## WHAT TO DO:
Below are entries; copy exactly the lines from the one with "## Variant 1" through the one with "Result: No, it", both included, and leave out the rest.

## DATA SHOWN:
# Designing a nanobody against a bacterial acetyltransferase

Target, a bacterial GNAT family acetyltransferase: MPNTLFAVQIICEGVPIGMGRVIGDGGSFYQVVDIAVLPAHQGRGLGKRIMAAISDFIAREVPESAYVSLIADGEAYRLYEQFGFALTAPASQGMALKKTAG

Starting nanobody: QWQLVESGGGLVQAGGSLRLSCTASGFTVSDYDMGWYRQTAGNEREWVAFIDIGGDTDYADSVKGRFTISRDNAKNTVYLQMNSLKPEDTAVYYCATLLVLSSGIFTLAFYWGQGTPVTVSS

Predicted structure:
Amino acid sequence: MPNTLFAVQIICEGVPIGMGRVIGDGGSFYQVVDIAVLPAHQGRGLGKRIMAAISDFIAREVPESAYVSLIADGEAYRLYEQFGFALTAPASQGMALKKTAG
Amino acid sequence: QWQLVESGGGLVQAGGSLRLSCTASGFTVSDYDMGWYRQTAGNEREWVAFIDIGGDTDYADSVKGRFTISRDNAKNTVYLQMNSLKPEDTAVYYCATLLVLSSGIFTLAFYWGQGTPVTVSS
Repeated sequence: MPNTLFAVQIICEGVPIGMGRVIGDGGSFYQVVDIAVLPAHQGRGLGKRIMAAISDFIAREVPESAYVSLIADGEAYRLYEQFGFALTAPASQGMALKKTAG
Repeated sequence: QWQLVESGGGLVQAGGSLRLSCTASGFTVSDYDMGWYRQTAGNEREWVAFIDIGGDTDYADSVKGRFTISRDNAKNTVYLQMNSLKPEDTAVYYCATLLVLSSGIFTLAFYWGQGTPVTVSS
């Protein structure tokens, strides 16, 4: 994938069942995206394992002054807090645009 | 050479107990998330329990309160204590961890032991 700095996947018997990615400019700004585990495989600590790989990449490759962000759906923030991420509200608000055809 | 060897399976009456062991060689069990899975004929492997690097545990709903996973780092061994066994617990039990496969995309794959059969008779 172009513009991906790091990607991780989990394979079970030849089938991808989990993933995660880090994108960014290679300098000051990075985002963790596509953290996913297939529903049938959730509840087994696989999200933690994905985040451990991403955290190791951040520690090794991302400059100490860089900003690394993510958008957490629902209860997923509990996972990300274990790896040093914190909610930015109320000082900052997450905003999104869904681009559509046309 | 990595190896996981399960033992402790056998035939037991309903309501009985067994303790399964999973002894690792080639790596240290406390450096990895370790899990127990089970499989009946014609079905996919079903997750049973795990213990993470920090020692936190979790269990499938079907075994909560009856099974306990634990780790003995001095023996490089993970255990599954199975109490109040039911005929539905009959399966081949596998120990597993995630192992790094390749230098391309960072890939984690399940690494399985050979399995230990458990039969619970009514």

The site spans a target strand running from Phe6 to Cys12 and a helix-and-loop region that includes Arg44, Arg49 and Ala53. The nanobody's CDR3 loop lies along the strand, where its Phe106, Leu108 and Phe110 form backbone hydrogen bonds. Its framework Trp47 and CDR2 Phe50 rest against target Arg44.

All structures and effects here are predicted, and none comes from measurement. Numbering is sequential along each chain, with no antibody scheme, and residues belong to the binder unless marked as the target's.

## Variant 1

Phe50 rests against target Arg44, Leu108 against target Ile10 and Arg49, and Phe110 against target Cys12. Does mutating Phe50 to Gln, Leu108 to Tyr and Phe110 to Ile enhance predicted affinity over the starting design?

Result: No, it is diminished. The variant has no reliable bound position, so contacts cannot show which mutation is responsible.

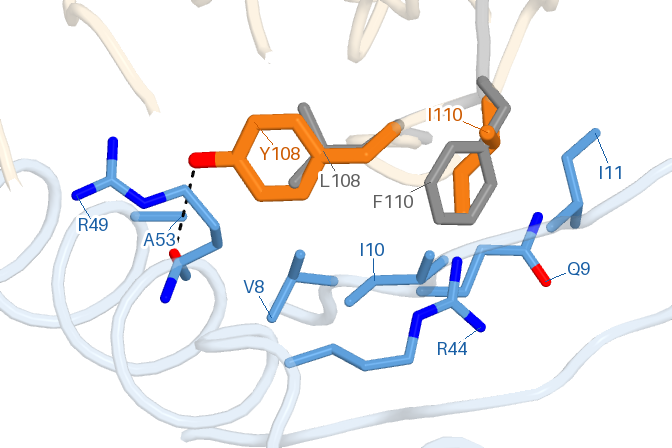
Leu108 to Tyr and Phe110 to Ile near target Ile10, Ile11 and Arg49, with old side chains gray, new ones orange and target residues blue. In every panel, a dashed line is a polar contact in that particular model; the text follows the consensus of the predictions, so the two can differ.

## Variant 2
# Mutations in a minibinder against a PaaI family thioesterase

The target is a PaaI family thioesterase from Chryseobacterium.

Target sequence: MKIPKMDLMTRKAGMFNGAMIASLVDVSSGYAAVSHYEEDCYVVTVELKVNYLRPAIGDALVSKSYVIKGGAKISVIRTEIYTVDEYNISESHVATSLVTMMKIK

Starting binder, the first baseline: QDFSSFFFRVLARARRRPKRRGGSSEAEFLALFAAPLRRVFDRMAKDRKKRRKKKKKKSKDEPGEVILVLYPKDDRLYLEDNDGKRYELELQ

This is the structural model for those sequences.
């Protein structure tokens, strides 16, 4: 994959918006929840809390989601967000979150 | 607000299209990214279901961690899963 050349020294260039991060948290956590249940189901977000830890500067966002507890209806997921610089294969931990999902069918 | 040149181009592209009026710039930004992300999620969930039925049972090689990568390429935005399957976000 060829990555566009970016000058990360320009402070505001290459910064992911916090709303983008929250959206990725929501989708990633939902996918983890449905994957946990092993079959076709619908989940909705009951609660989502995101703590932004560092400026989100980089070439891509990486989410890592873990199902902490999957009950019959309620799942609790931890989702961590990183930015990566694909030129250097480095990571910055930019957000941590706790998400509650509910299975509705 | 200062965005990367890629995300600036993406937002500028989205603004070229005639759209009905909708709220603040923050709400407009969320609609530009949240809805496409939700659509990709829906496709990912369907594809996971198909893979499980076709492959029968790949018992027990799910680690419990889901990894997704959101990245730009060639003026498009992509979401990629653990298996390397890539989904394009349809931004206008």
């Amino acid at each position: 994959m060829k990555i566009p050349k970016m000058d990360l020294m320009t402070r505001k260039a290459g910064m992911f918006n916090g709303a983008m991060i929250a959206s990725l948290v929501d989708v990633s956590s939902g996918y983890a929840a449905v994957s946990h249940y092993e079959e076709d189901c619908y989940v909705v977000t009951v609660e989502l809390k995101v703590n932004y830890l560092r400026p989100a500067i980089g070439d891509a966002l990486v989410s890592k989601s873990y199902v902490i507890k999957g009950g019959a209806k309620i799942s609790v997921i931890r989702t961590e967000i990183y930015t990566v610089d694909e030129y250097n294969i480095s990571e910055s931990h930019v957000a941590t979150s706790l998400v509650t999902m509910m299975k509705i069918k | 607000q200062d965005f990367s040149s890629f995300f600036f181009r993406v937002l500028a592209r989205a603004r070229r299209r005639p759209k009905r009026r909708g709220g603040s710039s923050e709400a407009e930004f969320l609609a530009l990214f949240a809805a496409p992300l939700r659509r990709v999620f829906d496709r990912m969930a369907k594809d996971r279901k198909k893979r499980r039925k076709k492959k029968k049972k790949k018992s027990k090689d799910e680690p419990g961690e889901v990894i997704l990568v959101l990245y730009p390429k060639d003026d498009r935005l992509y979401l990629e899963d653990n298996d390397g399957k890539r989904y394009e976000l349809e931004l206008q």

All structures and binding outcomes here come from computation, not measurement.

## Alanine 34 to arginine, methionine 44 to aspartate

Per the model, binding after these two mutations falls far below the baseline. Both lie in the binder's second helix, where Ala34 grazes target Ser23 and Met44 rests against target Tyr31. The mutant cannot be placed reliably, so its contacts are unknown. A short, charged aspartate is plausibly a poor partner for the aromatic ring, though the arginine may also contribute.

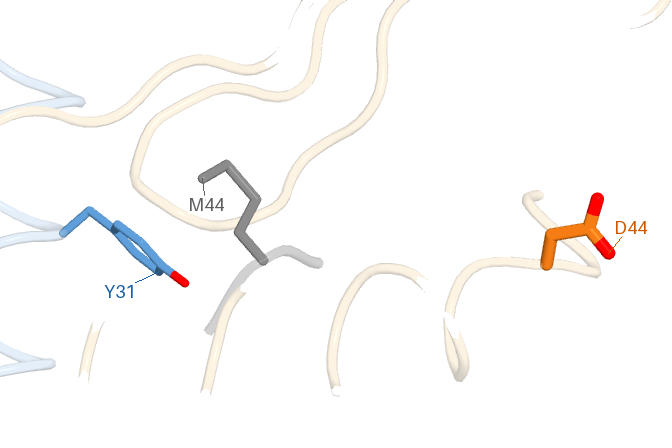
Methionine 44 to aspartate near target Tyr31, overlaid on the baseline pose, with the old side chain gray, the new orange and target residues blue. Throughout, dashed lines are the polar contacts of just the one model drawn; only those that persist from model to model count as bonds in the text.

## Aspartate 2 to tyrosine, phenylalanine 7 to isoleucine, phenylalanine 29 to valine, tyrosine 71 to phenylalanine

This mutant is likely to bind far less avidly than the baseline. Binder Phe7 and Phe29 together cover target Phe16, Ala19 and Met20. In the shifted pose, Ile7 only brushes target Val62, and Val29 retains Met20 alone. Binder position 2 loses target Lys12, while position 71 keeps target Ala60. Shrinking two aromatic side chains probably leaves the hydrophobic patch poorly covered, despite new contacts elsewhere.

## TASK OUTPUT:
## Variant 1

Phe50 rests against target Arg44, Leu108 against target Ile10 and Arg49, and Phe110 against target Cys12. Does mutating Phe50 to Gln, Leu108 to Tyr and Phe110 to Ile enhance predicted affinity over the starting design?

Result: No, it is diminished. The variant has no reliable bound position, so contacts cannot show which mutation is responsible.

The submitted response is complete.